Work to be completed:
Below are records; report the number of lines in them that include the word "just", with no other text.

★ ★ ★ ★ ★

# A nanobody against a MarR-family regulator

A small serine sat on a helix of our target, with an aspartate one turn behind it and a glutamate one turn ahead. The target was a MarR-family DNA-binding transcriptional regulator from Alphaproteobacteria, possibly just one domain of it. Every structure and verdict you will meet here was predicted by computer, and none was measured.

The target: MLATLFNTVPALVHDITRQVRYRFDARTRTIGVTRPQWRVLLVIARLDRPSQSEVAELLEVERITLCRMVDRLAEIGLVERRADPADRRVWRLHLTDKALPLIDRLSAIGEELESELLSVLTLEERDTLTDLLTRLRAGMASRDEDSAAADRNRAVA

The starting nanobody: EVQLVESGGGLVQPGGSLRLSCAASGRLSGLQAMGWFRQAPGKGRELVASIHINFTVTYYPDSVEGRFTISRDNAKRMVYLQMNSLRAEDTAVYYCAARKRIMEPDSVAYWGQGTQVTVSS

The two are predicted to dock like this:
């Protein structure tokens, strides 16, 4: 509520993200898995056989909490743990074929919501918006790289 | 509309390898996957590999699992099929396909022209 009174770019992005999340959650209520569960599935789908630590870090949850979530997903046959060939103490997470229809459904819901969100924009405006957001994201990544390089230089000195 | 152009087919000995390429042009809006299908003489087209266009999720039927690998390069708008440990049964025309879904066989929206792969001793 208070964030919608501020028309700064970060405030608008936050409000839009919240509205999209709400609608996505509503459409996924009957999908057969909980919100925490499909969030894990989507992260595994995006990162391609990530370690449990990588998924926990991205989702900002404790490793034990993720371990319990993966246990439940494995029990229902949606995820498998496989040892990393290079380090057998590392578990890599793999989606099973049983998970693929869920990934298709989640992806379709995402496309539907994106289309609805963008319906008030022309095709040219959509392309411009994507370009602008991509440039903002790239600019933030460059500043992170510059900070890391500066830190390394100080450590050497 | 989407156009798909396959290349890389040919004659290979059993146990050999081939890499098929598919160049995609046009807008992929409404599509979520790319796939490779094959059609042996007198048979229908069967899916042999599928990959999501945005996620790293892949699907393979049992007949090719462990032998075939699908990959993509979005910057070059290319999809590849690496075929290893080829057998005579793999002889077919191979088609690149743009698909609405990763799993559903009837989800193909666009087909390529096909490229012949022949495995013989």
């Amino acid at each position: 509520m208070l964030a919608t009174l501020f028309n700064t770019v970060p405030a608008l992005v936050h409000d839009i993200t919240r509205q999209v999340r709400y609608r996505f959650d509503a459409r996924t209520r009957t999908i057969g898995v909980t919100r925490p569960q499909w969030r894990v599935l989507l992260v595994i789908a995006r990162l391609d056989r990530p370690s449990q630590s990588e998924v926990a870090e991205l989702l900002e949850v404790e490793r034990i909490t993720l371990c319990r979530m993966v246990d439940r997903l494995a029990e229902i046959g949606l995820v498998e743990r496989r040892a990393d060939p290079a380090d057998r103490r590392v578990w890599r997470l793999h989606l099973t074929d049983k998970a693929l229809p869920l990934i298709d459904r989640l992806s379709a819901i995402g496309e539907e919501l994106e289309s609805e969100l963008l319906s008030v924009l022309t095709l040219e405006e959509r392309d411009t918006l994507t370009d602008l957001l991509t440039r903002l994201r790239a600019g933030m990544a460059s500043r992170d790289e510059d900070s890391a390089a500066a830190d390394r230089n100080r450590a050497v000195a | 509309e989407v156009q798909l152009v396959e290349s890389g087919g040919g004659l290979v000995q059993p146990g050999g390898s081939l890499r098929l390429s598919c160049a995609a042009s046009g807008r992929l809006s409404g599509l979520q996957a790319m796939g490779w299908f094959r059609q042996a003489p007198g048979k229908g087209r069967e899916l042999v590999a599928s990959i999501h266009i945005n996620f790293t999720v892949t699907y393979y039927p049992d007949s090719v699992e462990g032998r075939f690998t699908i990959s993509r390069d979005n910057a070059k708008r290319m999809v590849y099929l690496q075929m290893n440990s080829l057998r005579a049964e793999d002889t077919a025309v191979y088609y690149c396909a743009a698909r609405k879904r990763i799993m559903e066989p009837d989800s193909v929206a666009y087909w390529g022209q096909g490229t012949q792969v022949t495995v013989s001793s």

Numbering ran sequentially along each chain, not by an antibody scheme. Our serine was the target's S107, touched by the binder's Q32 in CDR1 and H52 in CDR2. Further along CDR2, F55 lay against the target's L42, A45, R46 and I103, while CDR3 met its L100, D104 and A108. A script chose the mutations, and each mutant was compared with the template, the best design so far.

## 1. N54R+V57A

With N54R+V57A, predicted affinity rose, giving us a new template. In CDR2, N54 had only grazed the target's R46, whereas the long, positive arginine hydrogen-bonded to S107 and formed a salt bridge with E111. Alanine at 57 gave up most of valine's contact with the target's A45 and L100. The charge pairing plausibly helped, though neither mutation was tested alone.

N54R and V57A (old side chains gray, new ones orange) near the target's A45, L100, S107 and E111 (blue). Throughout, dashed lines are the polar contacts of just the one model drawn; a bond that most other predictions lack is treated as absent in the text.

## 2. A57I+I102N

★ ★ ★ ★ ★

Task output:
2